Logo of Phnom Penh Post newspaper Phnom Penh Post - Human rights group decries foreign praise

Human rights group decries foreign praise

Human rights group decries foreign praise

Human Rights Watch yesterday took the key donor governments of Japan, Australia and France to task for congratulating Prime Minister Hun Sen on his official election victory in a strongly worded statement that called on them to support an independent investigation into July’s disputed poll.

The rights group said the ruling Cambodian People’s Party had shown an “unwillingness” to seriously address complaints of fraud resulting in “an election that has created significant doubt about whether the official results reflect the votes”.
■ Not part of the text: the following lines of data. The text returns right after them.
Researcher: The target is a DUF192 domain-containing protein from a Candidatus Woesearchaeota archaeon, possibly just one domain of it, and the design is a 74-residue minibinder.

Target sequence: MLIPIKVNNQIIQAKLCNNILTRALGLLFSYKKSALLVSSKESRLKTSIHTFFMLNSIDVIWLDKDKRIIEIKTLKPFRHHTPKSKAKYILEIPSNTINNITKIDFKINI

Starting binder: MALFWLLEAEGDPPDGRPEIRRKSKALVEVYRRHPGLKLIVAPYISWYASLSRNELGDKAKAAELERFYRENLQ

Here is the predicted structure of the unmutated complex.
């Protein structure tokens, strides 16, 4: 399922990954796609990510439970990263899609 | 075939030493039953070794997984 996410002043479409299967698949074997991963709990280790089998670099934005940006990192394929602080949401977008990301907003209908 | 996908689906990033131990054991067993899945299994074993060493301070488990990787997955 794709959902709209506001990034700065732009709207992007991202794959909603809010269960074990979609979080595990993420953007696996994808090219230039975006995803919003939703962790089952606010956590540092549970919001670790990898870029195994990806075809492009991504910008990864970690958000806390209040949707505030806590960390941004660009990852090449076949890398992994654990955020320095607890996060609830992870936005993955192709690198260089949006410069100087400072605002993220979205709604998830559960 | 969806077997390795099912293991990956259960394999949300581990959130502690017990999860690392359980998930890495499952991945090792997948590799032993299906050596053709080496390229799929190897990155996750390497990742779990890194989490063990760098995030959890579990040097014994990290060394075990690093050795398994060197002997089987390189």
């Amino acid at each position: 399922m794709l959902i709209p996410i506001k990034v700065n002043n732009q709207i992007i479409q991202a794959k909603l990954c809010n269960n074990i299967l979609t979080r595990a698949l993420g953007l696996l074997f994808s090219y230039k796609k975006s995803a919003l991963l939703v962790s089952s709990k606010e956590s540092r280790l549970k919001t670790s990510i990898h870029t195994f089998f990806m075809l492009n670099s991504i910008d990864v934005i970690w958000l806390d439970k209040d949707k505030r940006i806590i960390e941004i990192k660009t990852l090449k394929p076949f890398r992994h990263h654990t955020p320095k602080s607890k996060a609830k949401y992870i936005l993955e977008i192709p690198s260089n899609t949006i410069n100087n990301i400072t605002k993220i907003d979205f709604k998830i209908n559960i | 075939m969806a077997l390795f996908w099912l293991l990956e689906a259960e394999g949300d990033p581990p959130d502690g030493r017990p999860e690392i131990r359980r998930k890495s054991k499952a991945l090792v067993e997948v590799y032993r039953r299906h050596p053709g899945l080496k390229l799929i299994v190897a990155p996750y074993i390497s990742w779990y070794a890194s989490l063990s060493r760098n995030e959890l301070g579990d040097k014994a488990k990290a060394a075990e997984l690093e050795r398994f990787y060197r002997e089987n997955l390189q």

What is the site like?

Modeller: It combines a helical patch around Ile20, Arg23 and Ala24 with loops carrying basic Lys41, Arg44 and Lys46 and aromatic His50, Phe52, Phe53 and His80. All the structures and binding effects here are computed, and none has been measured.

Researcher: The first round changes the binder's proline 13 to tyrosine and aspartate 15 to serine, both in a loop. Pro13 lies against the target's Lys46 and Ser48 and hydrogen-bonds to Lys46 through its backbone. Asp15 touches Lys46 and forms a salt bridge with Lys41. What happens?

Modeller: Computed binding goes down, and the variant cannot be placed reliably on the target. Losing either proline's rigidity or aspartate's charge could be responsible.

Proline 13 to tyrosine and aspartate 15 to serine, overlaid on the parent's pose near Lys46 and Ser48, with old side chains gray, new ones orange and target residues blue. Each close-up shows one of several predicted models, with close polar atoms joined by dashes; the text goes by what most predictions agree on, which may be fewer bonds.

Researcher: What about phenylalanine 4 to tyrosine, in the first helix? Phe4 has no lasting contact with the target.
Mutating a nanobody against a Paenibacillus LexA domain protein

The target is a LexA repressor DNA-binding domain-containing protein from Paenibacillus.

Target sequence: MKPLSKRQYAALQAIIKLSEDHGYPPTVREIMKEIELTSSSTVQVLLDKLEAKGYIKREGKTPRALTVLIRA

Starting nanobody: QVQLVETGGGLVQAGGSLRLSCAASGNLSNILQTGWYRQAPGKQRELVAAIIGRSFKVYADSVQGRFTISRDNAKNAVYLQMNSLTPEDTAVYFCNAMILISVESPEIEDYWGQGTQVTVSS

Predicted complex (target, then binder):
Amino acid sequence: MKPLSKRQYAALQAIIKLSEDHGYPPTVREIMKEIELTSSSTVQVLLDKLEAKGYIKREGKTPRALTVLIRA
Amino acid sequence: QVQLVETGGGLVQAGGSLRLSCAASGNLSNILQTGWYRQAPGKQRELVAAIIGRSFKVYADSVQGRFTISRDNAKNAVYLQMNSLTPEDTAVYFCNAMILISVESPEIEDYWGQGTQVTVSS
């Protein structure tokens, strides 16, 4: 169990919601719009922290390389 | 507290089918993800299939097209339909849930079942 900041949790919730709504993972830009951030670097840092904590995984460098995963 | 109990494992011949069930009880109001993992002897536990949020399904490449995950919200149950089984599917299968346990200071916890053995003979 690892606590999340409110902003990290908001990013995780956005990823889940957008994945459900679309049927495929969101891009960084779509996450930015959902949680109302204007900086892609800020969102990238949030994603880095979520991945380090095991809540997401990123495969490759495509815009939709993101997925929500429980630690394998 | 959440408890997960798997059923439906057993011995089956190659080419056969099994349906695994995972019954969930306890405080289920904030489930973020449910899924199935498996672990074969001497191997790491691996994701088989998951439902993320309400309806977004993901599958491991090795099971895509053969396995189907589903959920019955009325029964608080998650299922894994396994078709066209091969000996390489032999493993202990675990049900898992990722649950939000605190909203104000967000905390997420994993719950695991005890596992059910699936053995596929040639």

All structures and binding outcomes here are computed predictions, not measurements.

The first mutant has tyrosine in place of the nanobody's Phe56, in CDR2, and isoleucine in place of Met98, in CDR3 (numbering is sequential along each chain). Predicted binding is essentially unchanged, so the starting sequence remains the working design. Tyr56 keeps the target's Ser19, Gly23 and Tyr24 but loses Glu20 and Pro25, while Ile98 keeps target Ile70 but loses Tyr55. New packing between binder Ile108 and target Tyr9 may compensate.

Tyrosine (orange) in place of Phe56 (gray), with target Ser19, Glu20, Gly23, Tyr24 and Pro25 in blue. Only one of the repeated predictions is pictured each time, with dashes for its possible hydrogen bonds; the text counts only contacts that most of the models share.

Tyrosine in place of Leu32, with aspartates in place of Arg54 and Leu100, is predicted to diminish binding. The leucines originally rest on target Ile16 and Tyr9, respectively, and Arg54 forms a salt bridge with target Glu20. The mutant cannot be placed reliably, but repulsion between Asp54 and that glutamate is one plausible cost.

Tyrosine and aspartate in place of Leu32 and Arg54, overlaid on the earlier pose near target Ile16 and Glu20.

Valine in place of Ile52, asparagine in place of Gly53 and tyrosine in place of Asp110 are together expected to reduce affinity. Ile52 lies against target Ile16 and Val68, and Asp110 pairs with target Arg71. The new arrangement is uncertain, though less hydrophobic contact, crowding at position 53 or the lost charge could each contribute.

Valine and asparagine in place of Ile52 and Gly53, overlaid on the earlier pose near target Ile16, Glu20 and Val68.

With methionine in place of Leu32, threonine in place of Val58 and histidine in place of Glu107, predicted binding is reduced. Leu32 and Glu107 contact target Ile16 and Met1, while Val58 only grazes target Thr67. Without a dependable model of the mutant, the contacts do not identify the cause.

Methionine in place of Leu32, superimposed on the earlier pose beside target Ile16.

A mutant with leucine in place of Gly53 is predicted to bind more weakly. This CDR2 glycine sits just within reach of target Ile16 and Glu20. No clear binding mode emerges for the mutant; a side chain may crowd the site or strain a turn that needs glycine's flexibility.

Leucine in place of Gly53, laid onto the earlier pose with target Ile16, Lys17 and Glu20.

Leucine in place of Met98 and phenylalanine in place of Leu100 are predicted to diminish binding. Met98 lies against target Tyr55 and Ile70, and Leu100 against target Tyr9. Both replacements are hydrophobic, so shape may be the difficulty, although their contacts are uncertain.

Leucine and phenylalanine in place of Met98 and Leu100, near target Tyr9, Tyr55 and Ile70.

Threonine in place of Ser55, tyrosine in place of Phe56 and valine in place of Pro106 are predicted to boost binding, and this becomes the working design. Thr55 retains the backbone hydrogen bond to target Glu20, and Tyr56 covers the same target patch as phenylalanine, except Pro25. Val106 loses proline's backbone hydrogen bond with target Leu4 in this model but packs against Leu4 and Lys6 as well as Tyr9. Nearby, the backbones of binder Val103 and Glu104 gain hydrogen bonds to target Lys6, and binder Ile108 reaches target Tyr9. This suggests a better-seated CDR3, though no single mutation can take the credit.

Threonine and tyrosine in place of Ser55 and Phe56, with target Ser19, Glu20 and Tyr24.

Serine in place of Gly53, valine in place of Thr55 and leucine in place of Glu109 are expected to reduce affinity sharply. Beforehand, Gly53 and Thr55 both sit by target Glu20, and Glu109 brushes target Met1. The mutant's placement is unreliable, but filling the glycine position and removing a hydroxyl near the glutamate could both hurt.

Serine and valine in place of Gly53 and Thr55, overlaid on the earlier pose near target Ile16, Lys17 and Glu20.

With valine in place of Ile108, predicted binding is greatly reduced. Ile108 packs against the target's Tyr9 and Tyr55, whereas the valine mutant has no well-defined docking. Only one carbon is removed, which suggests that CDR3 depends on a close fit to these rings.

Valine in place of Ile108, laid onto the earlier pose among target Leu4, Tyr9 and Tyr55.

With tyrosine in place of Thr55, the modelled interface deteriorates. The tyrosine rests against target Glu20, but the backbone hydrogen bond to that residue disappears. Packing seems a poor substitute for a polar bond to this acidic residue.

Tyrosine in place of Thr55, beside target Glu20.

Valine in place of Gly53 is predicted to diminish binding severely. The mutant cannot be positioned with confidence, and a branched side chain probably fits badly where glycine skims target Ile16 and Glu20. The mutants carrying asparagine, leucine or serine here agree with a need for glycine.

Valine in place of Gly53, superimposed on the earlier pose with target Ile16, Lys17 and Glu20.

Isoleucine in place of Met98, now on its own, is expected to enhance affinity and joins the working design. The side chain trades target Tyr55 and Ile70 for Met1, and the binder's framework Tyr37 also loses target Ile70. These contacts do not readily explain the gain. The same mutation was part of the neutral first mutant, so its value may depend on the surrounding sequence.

“Democratic leaders should skip the congratulations and instead insist on an independent investigation into malfeasance at the polls,” Brad Adams, Asia director at Human Rights Watch, said in the statement.
But political analyst Peter Tan Keo cautioned against reading the political situation in such black-and-white terms, suggesting the US and UK had also lent their tacit support.

“Frankly, it was just a matter of time before Japan, Australia and France congratulated Hun Sen on his victory, following a long line of countries to do so,” he said. “While the US and UK have yet to formally congratulate Mr Hun Sen … they’ve already conceded to the final election results,” he added, pointing to US Ambassador William Todd’s decision to attend the opening of the National Assembly in September, a move he said had little to do with expressing respect for the King as he told reporters.

Nicolas Baudouin, first secretary at the French Embassy, said that while the EU in September called for dialogue to reform the electoral system, maintaining stability was a priority.

“It is important that all Cambodian political actors work together to ensure the proper functioning of institutions, which is essential to democracy,” he wrote in an email yesterday.

Tan Keo commented that the international community’s post-election response represented “a familiar political pattern of quietly conceding to the ruling party, for many reasons, including the need to maintain peace and stability”.

The Australian and Japanese embassies had not responded to requests for comment by press time.